What you are asked to do
The answer must reproduce all of the data below exactly and contain no images.

** Opening Given entries block **

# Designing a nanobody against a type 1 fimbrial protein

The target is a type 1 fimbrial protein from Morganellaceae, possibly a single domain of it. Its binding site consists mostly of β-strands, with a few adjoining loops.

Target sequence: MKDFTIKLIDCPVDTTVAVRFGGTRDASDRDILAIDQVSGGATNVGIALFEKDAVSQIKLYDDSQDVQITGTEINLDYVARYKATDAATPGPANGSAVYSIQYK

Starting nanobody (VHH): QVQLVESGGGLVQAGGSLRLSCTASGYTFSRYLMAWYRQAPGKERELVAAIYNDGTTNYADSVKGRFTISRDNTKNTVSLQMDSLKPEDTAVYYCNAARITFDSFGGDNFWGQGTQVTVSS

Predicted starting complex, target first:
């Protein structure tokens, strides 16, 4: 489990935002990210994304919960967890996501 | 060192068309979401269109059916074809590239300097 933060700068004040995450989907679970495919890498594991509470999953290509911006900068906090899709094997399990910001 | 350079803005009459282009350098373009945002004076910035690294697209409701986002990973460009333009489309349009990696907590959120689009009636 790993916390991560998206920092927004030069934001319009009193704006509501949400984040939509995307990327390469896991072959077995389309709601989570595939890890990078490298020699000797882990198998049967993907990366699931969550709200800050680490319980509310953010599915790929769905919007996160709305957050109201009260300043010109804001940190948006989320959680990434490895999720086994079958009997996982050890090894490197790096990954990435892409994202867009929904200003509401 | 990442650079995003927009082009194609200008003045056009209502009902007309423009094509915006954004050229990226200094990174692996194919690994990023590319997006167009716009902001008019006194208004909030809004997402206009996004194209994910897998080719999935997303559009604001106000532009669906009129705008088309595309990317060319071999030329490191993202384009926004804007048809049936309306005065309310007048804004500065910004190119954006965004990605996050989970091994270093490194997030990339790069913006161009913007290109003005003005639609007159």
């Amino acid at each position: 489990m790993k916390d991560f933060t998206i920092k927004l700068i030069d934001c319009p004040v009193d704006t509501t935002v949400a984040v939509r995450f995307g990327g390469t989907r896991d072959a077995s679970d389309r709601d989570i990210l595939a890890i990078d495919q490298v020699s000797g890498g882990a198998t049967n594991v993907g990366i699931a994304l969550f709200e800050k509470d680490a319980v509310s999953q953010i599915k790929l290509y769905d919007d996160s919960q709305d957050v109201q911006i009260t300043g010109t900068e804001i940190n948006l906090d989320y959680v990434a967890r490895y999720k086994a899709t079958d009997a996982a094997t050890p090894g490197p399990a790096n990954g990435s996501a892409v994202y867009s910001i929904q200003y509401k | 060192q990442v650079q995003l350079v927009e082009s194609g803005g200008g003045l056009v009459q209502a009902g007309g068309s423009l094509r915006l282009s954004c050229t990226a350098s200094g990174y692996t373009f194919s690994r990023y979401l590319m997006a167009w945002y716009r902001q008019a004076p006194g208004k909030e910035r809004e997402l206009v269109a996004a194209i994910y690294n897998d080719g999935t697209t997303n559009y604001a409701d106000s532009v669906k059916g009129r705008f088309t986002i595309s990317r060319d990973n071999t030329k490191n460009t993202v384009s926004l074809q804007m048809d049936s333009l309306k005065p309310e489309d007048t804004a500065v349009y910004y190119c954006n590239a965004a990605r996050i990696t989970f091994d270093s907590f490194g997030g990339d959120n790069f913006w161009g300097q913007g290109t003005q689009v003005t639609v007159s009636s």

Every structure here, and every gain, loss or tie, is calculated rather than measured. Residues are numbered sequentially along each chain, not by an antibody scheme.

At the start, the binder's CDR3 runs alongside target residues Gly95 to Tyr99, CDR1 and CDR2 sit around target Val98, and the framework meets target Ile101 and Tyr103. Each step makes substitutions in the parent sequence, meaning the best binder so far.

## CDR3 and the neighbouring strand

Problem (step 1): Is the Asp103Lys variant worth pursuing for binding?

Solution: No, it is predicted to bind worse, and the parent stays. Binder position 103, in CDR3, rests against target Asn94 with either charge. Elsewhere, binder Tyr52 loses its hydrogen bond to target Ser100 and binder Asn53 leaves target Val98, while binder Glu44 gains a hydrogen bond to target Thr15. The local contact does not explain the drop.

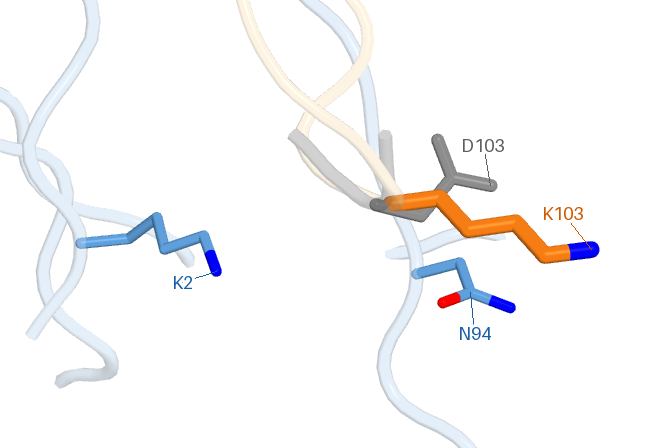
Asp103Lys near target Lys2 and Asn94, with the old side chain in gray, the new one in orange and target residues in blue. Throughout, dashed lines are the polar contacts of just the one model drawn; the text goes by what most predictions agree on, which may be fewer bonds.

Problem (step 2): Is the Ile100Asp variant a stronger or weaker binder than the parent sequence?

** Closing Given entries block **

Result
# Designing a nanobody against a type 1 fimbrial protein

The target is a type 1 fimbrial protein from Morganellaceae, possibly a single domain of it. Its binding site consists mostly of β-strands, with a few adjoining loops.

Target sequence: MKDFTIKLIDCPVDTTVAVRFGGTRDASDRDILAIDQVSGGATNVGIALFEKDAVSQIKLYDDSQDVQITGTEINLDYVARYKATDAATPGPANGSAVYSIQYK

Starting nanobody (VHH): QVQLVESGGGLVQAGGSLRLSCTASGYTFSRYLMAWYRQAPGKERELVAAIYNDGTTNYADSVKGRFTISRDNTKNTVSLQMDSLKPEDTAVYYCNAARITFDSFGGDNFWGQGTQVTVSS

Predicted starting complex, target first:
């Protein structure tokens, strides 16, 4: 489990935002990210994304919960967890996501 | 060192068309979401269109059916074809590239300097 933060700068004040995450989907679970495919890498594991509470999953290509911006900068906090899709094997399990910001 | 350079803005009459282009350098373009945002004076910035690294697209409701986002990973460009333009489309349009990696907590959120689009009636 790993916390991560998206920092927004030069934001319009009193704006509501949400984040939509995307990327390469896991072959077995389309709601989570595939890890990078490298020699000797882990198998049967993907990366699931969550709200800050680490319980509310953010599915790929769905919007996160709305957050109201009260300043010109804001940190948006989320959680990434490895999720086994079958009997996982050890090894490197790096990954990435892409994202867009929904200003509401 | 990442650079995003927009082009194609200008003045056009209502009902007309423009094509915006954004050229990226200094990174692996194919690994990023590319997006167009716009902001008019006194208004909030809004997402206009996004194209994910897998080719999935997303559009604001106000532009669906009129705008088309595309990317060319071999030329490191993202384009926004804007048809049936309306005065309310007048804004500065910004190119954006965004990605996050989970091994270093490194997030990339790069913006161009913007290109003005003005639609007159």
């Amino acid at each position: 489990m790993k916390d991560f933060t998206i920092k927004l700068i030069d934001c319009p004040v009193d704006t509501t935002v949400a984040v939509r995450f995307g990327g390469t989907r896991d072959a077995s679970d389309r709601d989570i990210l595939a890890i990078d495919q490298v020699s000797g890498g882990a198998t049967n594991v993907g990366i699931a994304l969550f709200e800050k509470d680490a319980v509310s999953q953010i599915k790929l290509y769905d919007d996160s919960q709305d957050v109201q911006i009260t300043g010109t900068e804001i940190n948006l906090d989320y959680v990434a967890r490895y999720k086994a899709t079958d009997a996982a094997t050890p090894g490197p399990a790096n990954g990435s996501a892409v994202y867009s910001i929904q200003y509401k | 060192q990442v650079q995003l350079v927009e082009s194609g803005g200008g003045l056009v009459q209502a009902g007309g068309s423009l094509r915006l282009s954004c050229t990226a350098s200094g990174y692996t373009f194919s690994r990023y979401l590319m997006a167009w945002y716009r902001q008019a004076p006194g208004k909030e910035r809004e997402l206009v269109a996004a194209i994910y690294n897998d080719g999935t697209t997303n559009y604001a409701d106000s532009v669906k059916g009129r705008f088309t986002i595309s990317r060319d990973n071999t030329k490191n460009t993202v384009s926004l074809q804007m048809d049936s333009l309306k005065p309310e489309d007048t804004a500065v349009y910004y190119c954006n590239a965004a990605r996050i990696t989970f091994d270093s907590f490194g997030g990339d959120n790069f913006w161009g300097q913007g290109t003005q689009v003005t639609v007159s009636s």

Every structure here, and every gain, loss or tie, is calculated rather than measured. Residues are numbered sequentially along each chain, not by an antibody scheme.

At the start, the binder's CDR3 runs alongside target residues Gly95 to Tyr99, CDR1 and CDR2 sit around target Val98, and the framework meets target Ile101 and Tyr103. Each step makes substitutions in the parent sequence, meaning the best binder so far.

## CDR3 and the neighbouring strand

Problem (step 1): Is the Asp103Lys variant worth pursuing for binding?

Solution: No, it is predicted to bind worse, and the parent stays. Binder position 103, in CDR3, rests against target Asn94 with either charge. Elsewhere, binder Tyr52 loses its hydrogen bond to target Ser100 and binder Asn53 leaves target Val98, while binder Glu44 gains a hydrogen bond to target Thr15. The local contact does not explain the drop.

Asp103Lys near target Lys2 and Asn94, with the old side chain in gray, the new one in orange and target residues in blue. Throughout, dashed lines are the polar contacts of just the one model drawn; the text goes by what most predictions agree on, which may be fewer bonds.

Problem (step 2): Is the Ile100Asp variant a stronger or weaker binder than the parent sequence?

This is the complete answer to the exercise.